Consider one recent morning when a frantic client called asking for help. The woman was undocumented, from Mexico, and had finally called police days earlier on her abusive husband. He was arrested, but now she was scared. She’d just received an official-looking letter in the mail. She couldn’t read the English words, but she assumed he had secured a lawyer to carry out threats of taking their kids or having her deported. (Authorities do not report undocumented clients who call for help, but instead offer assistance to obtain special visas for crime victims. However, undocumented abusers may be reported.) She handed the letter to Ms. Giusti to translate. It was actually from the local prosecutor’s office. Authorities wanted to schedule a time when they could discuss the charges in her case. Both women breathed sighs of relief.

Past success stories give Ms. Giusti the will to keep going. There was the woman who was too afraid to follow through with charges against her abuser. After his arrest, she went back to him. Ms. Giusti understood. So many victims are afraid. She told her to come back for help when she was ready. Months later, pregnant and suffering from another severe beating, she returned. Today, totally free of that abusive relationship, the woman is now a legal U.S. resident and a homeowner who shares her story to inspire others.

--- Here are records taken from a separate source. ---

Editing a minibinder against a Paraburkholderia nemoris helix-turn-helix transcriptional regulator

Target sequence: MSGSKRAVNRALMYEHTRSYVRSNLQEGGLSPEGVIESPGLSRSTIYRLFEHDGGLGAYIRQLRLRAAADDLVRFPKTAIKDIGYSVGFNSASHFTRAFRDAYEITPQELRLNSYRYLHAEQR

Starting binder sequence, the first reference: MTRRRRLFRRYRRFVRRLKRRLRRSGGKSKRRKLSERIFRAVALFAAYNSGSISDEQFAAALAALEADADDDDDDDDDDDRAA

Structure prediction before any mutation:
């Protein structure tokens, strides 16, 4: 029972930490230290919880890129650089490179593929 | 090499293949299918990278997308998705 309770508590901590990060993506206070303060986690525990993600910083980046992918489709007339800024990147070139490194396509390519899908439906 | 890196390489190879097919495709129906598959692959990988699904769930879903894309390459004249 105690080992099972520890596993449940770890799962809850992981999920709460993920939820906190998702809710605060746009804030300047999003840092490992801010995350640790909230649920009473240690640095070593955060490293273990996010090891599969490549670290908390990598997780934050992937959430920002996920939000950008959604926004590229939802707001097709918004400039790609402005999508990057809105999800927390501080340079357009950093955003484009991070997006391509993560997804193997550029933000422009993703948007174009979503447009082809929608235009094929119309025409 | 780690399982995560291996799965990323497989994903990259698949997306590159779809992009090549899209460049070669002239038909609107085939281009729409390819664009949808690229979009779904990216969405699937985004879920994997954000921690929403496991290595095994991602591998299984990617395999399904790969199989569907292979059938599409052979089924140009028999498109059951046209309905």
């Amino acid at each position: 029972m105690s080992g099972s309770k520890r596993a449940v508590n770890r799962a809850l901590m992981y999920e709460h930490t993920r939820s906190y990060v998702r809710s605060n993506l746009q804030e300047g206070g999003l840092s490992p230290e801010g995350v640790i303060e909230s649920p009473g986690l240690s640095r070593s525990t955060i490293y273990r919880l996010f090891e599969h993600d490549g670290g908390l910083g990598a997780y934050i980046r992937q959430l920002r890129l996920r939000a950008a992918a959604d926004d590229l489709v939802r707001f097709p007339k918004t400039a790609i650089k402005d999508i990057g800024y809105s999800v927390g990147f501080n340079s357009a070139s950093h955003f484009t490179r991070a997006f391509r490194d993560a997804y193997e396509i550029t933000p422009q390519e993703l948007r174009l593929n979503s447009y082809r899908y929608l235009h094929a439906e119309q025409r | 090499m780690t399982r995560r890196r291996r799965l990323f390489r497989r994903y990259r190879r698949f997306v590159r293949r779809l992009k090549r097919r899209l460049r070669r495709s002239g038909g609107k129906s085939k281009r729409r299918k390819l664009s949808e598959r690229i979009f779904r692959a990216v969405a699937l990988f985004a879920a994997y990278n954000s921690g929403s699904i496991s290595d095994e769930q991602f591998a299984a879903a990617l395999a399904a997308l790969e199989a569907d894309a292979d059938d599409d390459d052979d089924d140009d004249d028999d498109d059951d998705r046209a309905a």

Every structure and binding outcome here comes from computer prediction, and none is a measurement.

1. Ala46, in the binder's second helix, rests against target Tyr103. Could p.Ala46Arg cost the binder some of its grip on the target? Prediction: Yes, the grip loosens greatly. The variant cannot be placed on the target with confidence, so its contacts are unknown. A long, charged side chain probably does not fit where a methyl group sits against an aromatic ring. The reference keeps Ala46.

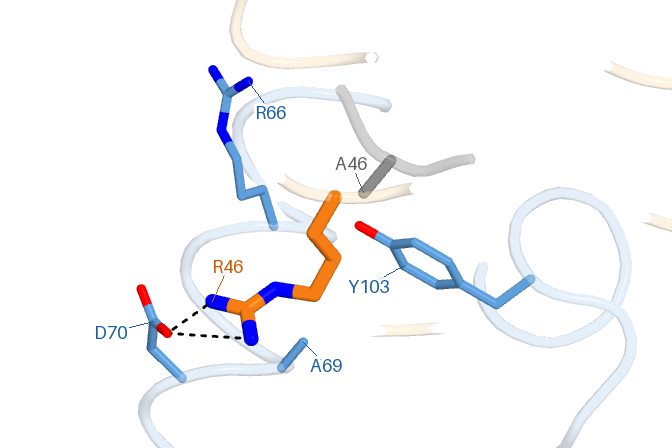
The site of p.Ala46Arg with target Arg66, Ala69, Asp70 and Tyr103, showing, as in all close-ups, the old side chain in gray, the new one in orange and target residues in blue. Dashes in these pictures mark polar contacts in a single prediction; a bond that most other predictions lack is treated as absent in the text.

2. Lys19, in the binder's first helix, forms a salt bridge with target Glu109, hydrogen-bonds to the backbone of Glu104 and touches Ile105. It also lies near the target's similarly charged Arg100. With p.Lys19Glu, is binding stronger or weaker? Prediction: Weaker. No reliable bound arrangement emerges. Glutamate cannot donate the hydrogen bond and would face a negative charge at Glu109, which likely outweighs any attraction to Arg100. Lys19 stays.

The Minette Baum award was another way to thank her for two decades of service: Said Margaret Sturm, St. Joe Foundation Board Member and former Trustee with the Raymond Rosenberger Trust: “Ana’s passion and service over the past 20 years embodies the wishes of Raymond Rosenberger who was a single man who left his life’s savings for these awards to celebrate and award individuals who work to eliminate human suffering.”